Getting to grips with post-editing machine translation
To meet the growing demand for translation, post-editing of machine translation output (PEMT) is being increasingly adopted as a mainstream alternative working method. The compelling reason behind this trend is the widely reported increase in productivity compared to human translation together with a comparable and sometimes higher quality level. The skills required for post-editing are different from those needed for the editing of author-written texts and different from those required for translation. This workshop aims to familiarize attendees with post-editing methods by analysing the typical mistakes of both neural and statistical machine translation (MT). It also provides some insight into why certain errors occur in raw MT output through a presentation of the historical development of the technology.
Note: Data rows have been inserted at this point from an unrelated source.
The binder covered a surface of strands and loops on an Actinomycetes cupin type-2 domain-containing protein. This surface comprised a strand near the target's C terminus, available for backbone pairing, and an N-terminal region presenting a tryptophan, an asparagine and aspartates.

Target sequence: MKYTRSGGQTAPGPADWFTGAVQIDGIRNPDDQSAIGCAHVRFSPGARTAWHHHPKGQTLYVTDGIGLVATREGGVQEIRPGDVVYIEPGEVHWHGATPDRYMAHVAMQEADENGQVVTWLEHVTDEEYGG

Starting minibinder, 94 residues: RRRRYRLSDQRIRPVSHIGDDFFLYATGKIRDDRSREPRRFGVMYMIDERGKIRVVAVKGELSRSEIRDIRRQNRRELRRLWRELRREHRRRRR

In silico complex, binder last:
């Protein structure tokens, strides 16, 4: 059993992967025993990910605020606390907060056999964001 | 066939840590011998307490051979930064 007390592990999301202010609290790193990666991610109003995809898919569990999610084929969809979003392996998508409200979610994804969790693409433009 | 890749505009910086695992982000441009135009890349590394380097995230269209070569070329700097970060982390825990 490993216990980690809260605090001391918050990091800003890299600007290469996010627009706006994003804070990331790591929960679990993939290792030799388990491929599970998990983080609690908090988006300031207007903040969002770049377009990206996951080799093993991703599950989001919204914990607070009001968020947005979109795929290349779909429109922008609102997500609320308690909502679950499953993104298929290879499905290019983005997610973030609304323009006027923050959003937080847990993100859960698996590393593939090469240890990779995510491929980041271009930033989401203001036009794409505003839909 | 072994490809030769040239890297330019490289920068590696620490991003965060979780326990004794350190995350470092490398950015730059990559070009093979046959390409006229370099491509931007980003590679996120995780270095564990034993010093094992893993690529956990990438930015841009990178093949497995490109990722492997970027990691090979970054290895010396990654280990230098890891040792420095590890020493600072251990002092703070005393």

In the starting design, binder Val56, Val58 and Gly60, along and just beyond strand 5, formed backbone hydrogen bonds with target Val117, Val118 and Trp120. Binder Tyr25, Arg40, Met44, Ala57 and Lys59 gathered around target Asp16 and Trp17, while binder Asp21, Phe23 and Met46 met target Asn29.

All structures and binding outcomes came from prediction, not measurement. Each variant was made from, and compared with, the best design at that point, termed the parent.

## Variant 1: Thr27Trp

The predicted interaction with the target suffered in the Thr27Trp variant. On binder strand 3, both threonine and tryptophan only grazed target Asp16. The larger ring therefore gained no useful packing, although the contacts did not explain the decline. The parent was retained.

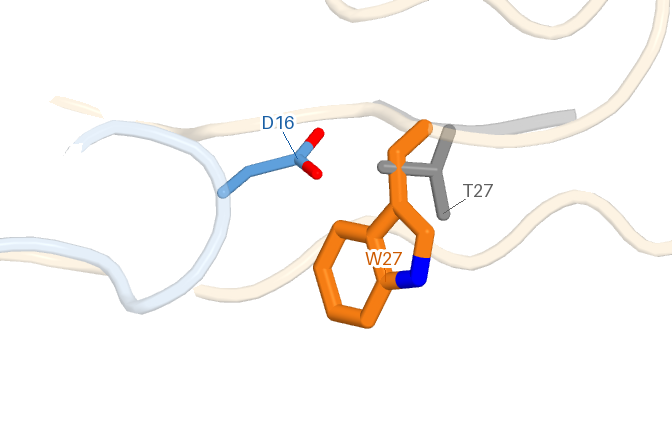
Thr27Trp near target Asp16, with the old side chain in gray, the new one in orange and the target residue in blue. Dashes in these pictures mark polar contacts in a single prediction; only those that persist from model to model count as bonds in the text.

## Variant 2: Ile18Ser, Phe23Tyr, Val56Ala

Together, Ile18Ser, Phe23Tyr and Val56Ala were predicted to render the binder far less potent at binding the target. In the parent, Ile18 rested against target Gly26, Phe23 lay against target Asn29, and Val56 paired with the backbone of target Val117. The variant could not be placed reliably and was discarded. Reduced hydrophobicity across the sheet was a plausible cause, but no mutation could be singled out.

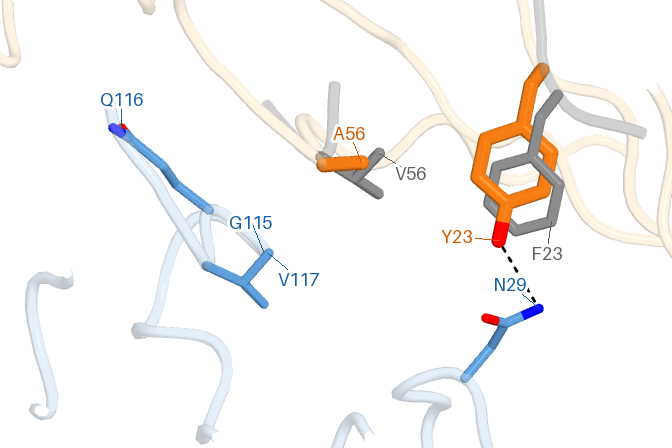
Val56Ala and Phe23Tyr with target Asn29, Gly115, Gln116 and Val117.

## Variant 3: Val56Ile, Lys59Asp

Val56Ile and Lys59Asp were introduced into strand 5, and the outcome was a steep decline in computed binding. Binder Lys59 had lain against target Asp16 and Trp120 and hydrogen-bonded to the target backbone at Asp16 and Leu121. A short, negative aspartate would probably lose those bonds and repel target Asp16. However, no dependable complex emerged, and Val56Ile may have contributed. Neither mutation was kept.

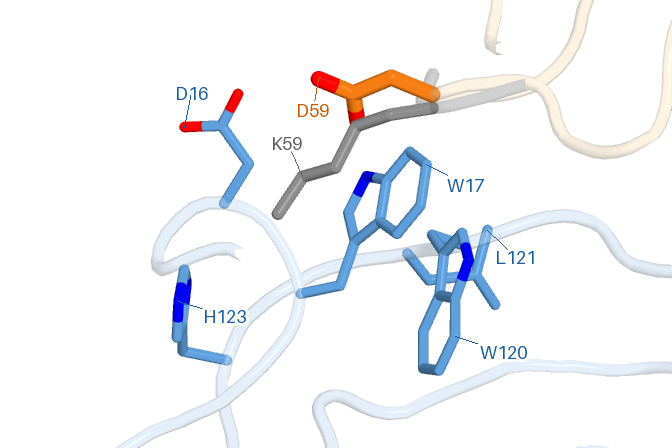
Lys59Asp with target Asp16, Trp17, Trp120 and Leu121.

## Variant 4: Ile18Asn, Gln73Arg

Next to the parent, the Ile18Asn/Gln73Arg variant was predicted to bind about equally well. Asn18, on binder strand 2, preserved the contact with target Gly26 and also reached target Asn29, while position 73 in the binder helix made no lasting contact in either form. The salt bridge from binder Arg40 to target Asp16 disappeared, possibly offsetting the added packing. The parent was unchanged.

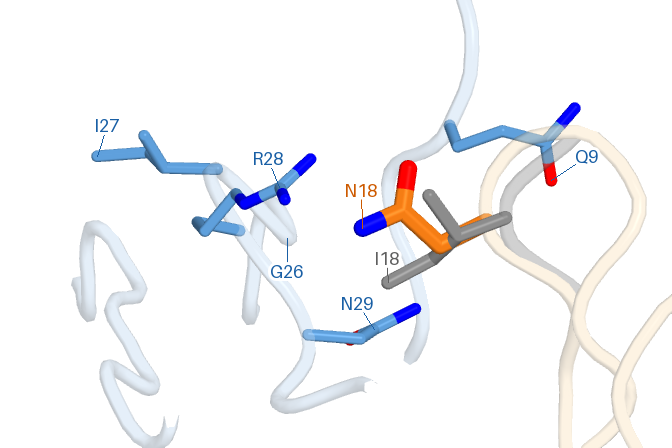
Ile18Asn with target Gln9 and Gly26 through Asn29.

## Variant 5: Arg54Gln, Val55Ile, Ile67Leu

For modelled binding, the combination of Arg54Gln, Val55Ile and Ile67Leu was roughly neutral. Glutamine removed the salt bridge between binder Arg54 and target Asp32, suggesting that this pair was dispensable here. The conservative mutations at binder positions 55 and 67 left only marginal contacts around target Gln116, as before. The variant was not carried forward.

It will conclude with a discussion of when PEMT should and should not be used and how raw MT output can be improved through preparatory steps.
Developer and facilitator: Michael Farrell
Purpose: To familiarize attendees with post-editing methods and techniques, and put them in a position to judge which kinds of text can be profitably dealt with in this way rather than by human translation.
Description and structure: The workshop will consist of
- a brief history of the development of MT technology
- post-editing guidelines
- a challenge between post-editing and human translation
- illustration of the stink of MT
- detection and classification of typical MT errors
- techniques to improve the quality of raw MT output
Who should attend? Anyone who would like to find out more about post-editing.
Outcome skills: Attendees will have gained insight into the skills required to become post-editors and be able to judge whether to offer post-editing as a service or incorporate it into their normal working processes.
Pre-workshop information: Attendees are encouraged to carry out experiments by feeding texts written in their normal non-English working languages into the free online MT engines (Google Translate, Microsoft Translator, DeepL, etc.) and singling out the recurrent and/or apparently inexplicable mistakes that occur in the English raw output. The facilitator would be more than pleased to receive typical, interesting and/or particularly amusing examples by email before the workshop so that they may be added to the workshop material for all to appreciate.
About the facilitator: Michael Farrell is an untenured lecturer in post-editing, machine translation and computer tools for translators at the International University of Languages and Media (IULM), Milan, Italy; the developer of the terminology search tool IntelliWebSearch; a qualified member of the Italian Association of Translators and Interpreters (AITI); and neo-member of MET Council.
Besides this, he is a freelance translator and transcreator. Over the years, he has acquired experience in the cultural tourism field and in transcreating advertising copy and press releases, chiefly for the promotion of technology products. Being a keen amateur cook, he also translates texts on Italian cuisine.